プロピレングリコールの危険性については専門家の間でも意見が分かれており、特に犬に対しての安全試験の結果は多く出回っていません。
「なぜプロピレングリコールを摂取すると肝臓を悪くする犬がいるのか」
「2年以上犬に与え続けた場合の健康被害はないのか」
「プロピレングリコール自体の発ガン性は本当にないのか」
など多くの疑問が残ります。
ここでこれまでの情報をおさらいしてみましょう。
プロピレングリコールと犬の健康との関連性は、
- 肝機能の数値が上昇する可能性がある
- 腸の働きが弱まったり、腸閉塞の危険性がある
- 犬の体質によってはアレルギーを起こすケースがある
- 2年間犬に与え続けた実験によると血液異常や腫瘍形成は認められず、臓器への蓄積もなかった
- 猫に対しては使用禁止だが、ドッグフードへは現在も使われている
- プロピレングリコールに発ガン性があるという根拠は無い
といったところでしょうか。
一部では「プロピレングリコールはドイツでは全面的に使用禁止になっている。
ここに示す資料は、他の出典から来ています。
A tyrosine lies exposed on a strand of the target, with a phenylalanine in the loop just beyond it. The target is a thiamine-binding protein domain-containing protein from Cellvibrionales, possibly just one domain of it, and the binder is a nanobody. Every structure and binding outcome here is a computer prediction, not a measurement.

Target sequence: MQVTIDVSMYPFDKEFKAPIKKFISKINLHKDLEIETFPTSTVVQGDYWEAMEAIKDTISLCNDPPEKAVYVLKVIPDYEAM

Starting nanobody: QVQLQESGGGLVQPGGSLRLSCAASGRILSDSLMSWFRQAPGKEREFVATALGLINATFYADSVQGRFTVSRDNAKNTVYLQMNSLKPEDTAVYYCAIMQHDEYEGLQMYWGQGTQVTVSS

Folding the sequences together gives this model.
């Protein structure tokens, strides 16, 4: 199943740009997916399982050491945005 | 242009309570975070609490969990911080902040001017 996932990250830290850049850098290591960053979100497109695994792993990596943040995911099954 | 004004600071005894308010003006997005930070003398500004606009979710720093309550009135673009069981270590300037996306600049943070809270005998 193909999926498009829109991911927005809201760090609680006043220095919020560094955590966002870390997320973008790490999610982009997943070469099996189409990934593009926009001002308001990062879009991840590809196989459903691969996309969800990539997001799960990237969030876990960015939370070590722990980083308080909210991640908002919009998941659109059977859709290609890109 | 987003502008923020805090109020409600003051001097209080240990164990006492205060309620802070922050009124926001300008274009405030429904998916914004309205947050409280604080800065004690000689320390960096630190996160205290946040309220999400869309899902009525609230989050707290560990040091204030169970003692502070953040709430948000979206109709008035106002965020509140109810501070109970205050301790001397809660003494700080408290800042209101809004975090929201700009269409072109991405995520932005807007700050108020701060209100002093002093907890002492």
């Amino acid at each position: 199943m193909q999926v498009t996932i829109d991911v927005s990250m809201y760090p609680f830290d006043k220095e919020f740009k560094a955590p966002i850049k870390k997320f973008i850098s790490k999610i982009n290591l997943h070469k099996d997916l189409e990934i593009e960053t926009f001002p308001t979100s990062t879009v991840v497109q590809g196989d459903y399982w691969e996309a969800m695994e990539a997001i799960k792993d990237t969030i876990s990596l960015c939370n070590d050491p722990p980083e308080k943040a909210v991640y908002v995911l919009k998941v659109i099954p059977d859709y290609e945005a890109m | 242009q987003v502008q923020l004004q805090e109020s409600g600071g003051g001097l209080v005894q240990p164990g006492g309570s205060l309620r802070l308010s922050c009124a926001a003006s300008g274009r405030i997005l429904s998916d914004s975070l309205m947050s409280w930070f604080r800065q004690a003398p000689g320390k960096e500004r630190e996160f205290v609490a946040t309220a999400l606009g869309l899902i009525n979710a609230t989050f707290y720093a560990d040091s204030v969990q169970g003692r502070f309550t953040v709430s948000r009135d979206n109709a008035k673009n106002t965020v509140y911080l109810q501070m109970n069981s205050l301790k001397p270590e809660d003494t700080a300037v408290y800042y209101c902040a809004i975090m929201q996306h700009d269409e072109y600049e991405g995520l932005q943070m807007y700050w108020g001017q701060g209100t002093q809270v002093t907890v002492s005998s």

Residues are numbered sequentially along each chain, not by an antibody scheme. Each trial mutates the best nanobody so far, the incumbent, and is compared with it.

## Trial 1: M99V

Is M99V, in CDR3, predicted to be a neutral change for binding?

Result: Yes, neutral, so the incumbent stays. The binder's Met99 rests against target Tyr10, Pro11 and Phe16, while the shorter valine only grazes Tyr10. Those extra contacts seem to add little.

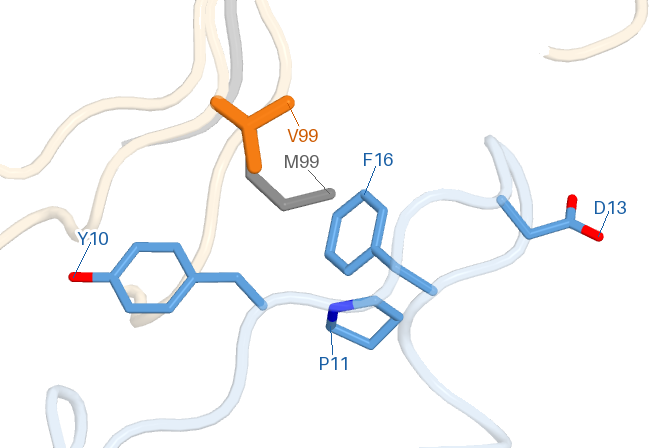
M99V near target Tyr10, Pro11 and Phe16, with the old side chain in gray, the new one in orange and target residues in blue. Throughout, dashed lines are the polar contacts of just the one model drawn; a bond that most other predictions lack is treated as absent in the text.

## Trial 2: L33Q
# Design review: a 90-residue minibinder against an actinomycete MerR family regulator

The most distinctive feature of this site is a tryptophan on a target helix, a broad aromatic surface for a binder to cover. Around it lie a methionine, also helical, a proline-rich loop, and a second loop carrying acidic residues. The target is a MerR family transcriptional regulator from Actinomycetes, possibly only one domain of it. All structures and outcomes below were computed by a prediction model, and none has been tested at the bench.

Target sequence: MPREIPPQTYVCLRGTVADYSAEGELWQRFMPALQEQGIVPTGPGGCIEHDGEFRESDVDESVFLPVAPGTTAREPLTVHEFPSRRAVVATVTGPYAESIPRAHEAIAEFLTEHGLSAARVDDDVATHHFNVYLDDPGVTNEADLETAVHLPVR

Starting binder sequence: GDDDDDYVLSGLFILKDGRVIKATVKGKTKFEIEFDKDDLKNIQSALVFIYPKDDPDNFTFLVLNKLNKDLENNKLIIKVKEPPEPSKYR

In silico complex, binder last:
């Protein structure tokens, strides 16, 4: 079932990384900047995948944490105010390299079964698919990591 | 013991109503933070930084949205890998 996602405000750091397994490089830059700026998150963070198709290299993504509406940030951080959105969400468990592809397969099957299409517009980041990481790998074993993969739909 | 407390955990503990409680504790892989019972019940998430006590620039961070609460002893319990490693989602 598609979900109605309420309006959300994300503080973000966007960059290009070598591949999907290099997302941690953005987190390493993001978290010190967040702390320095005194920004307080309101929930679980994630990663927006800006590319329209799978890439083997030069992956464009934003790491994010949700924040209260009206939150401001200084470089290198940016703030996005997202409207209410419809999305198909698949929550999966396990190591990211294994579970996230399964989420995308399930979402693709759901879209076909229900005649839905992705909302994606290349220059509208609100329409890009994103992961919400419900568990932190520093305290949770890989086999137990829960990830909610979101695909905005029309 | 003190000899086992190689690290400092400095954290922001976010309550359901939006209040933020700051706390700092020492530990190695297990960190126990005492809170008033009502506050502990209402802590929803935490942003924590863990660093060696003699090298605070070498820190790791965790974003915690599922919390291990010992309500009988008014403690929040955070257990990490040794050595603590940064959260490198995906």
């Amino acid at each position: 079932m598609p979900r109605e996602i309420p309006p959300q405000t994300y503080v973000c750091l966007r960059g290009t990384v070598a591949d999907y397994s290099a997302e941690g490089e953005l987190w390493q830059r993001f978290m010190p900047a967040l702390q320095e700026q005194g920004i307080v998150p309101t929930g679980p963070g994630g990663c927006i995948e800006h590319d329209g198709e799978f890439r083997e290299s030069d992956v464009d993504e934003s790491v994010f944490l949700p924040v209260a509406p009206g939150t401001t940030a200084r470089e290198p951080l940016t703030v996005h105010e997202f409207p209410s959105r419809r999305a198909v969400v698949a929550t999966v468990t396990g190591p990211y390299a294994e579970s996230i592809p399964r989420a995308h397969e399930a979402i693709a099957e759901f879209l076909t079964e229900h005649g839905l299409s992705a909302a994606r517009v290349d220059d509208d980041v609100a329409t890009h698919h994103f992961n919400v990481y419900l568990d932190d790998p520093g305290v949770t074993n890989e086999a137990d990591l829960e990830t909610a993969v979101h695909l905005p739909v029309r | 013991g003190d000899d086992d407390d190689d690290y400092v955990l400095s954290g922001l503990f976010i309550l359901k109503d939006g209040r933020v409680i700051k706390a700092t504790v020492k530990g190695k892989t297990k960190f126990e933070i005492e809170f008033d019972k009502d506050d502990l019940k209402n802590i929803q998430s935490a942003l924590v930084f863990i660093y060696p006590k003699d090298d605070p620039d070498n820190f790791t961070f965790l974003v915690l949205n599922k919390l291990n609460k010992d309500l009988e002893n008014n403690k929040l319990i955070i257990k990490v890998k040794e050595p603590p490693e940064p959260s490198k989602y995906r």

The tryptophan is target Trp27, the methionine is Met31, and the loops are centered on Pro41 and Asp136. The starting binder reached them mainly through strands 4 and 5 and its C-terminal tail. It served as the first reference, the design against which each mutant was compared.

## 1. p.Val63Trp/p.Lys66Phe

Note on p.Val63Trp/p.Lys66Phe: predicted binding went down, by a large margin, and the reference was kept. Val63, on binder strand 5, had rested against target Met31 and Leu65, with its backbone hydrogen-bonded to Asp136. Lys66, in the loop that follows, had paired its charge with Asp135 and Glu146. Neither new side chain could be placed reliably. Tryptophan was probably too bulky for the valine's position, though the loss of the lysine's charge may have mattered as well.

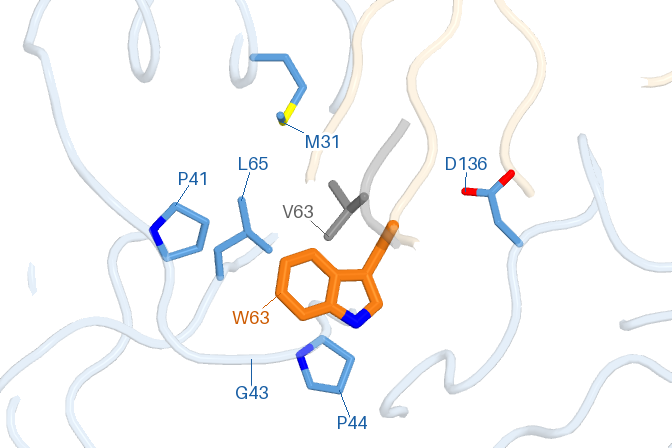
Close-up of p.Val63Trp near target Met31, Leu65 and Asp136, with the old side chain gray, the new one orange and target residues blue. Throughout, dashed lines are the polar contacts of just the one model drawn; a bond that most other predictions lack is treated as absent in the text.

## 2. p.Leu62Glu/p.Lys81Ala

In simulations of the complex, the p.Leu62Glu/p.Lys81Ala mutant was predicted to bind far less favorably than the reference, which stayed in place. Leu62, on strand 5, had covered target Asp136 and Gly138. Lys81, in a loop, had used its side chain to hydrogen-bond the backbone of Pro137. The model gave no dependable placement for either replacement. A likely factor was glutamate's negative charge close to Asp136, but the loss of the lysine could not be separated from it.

そんな物質を使ったドッグフードは危険だ」という話もありますが、プロピレングリコールはドイツにおいて赤ちゃんのおしりふきなどにも使用されているようです。
情報が錯綜しており危険性も靄に包まれた部分の多いプロピレングリコールですが、犬は自分で食べるフードを選べません。
プロピレングリコールを使用したドッグフードを使うか避けるかは、飼い主さんの判断にゆだねられています。
とはいえほとんどの飼い主さんが、愛犬には健康で長生きしてほしいと思われていることでしょう。
「重大な危険性は確認されていないけれども、犬によっては悪影響を及ぼす可能性のある」プロピレングリコールの入ったドッグフードは、避けられるのならば避けるに越したことはない商品であることは間違いありません。